Outre l’exploitation des ouvrages structurants et des installations de traitement des eaux résiduaires existants, plusieurs projets permettant d’améliorer la situation actuelle de rejet des eaux traitées dans un milieu naturel sensible sur l’ensemble du territoire sont en cours de réalisation, tels que :

→ La mise aux normes par construction d'une nouvelle station d'épuration de la Madeleine à Albi

Coût global de l'opération : 18 700 000 € HT
 



Après trois ans d'études et de démarches administratives, les premiers terrassements ont débuté en novembre 2008, pour une mise en service de la station le 1er juillet 2010


 

REVUE DE PRESSE 

Dépêche du Midi – Article du 16/02/2009 - R.R

Albi. un belvédère pour le public au-dessus du chantier
Impressionnants travaux pour la construction de la station d'épuration de la Madeleine.

Jean-Claude de Lapanouse, sur le chantier de la station d'épuration de la Madeleine tenant en main une image de synthèse de l'équipement.

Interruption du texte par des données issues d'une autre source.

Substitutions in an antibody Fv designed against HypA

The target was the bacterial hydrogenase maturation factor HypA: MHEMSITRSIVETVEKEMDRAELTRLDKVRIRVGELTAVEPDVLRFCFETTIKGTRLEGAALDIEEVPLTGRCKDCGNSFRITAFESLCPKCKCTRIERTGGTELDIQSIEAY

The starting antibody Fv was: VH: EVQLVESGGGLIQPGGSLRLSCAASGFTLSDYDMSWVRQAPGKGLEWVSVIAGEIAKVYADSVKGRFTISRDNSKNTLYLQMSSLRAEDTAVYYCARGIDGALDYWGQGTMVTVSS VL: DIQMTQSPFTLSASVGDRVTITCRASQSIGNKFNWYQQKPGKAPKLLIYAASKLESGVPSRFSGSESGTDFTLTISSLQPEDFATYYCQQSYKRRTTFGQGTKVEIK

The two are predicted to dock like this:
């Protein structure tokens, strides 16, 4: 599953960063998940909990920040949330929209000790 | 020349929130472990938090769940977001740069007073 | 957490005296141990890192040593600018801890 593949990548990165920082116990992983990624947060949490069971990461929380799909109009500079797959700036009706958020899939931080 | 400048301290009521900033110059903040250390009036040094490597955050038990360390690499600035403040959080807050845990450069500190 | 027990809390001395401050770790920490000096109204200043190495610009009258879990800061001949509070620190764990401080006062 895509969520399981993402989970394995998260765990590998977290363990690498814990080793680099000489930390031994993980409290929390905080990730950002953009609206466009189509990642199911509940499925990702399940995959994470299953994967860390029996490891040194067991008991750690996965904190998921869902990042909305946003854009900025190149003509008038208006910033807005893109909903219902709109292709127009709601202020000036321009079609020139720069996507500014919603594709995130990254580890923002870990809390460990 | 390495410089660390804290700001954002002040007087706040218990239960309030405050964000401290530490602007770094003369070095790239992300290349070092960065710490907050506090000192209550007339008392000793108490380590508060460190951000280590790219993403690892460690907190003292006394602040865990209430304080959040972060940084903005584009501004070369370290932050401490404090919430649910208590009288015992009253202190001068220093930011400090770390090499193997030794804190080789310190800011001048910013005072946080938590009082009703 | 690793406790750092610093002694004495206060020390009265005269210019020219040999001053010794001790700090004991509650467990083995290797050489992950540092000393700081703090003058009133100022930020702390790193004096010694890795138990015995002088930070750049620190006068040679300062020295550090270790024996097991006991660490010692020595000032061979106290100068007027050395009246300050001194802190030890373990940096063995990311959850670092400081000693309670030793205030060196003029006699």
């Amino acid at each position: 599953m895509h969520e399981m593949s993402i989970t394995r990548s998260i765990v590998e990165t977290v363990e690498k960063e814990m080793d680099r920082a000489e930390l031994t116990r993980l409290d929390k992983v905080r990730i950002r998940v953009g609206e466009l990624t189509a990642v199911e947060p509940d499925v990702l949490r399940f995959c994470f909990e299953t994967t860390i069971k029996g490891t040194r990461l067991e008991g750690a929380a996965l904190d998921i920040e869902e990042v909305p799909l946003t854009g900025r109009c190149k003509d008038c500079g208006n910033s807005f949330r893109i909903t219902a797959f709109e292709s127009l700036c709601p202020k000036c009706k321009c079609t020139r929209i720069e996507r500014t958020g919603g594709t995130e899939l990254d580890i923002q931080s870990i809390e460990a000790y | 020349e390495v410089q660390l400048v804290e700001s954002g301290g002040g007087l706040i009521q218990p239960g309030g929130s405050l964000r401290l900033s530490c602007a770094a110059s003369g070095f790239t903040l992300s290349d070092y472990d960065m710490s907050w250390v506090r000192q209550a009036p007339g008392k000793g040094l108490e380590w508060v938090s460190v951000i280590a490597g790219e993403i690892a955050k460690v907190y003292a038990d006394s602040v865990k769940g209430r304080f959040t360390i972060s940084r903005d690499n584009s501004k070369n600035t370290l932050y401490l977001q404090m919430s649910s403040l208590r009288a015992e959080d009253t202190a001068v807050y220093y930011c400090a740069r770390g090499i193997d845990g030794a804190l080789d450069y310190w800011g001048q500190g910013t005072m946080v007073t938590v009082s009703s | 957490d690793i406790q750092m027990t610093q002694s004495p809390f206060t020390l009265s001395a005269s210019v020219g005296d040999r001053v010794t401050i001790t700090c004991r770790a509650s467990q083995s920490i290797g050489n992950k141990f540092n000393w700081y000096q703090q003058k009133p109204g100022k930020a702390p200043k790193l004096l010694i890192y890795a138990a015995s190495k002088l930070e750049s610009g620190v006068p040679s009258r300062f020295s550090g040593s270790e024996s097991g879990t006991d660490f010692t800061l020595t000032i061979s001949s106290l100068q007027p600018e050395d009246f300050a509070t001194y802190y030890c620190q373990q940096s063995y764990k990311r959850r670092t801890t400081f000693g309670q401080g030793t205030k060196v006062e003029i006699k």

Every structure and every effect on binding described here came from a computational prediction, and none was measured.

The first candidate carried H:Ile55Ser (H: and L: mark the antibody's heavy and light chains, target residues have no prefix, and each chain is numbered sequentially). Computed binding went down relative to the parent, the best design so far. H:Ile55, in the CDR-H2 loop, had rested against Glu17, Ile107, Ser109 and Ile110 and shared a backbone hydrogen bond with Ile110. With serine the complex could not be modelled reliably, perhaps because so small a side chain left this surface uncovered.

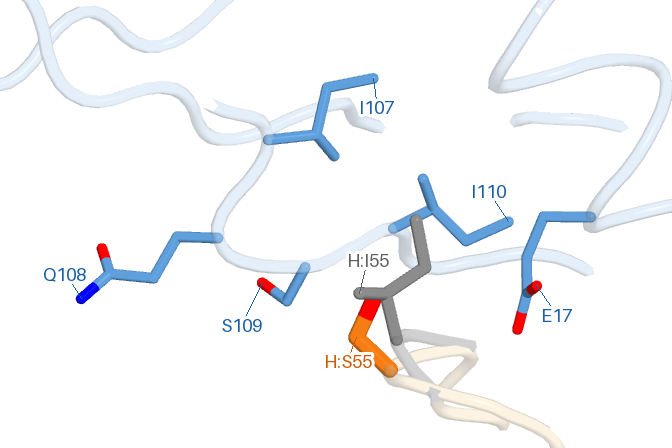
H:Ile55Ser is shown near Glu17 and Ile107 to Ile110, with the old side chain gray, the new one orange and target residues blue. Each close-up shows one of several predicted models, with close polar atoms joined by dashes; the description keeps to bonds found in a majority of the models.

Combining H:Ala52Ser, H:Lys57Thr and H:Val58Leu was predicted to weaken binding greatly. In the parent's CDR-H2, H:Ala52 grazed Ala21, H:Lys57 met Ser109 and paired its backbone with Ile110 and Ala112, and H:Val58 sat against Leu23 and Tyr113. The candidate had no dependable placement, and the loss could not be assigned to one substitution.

Photo DDM,
Jean-Claude de Lapanouse, sur le chantier de la station d'épuration de la Madeleine tenant en main une image de synthèse de l'équipement. Photo DDM,

Ce qui frappe le visiteur à l'approche du chantier de la future station d'épuration de la Madeleine, c'est son gigantisme. Et ce gros « tas de terre », généré par le terrassement, qui domine de sa hauteur l'actuelle station.

« C'est vraiment très impressionnant», relève Jean-Claude de Lapanouse, vice-président de la C2A, chargé de l'assainissement. À tel point qu'un belvédère va prochainement être aménagé sur le site.

« Nous allons profiter du profil du terrain pour construire dans les prochaines semaines, une aire sécurisée en surplomb du chantier. Elle permettra au public d'assister à l'avancée des travaux et se renseigner sur l'équipement, via des plans et panneaux d'informations », indique Jean-Claude de Lapanouse.

En effet, le ballet des énormes engins de chantier est spectaculaire pour un non initié.

Outre le terrassement actuellement en cours, c'est la construction de l'ouvrage en béton qui vaudra le coup d'œil. Mais ce n'est pas pour demain car la mise en service de la station n'est programmée que pour la fin du premier semestre 2010.

1800 m3 par heure

L'équipement dimensionné pour 91 000 équivalents habitants, recevra alors les eaux usées d'Albi, Saint-Juéry, Lescure, Cunac, Puygouzon et Arthès.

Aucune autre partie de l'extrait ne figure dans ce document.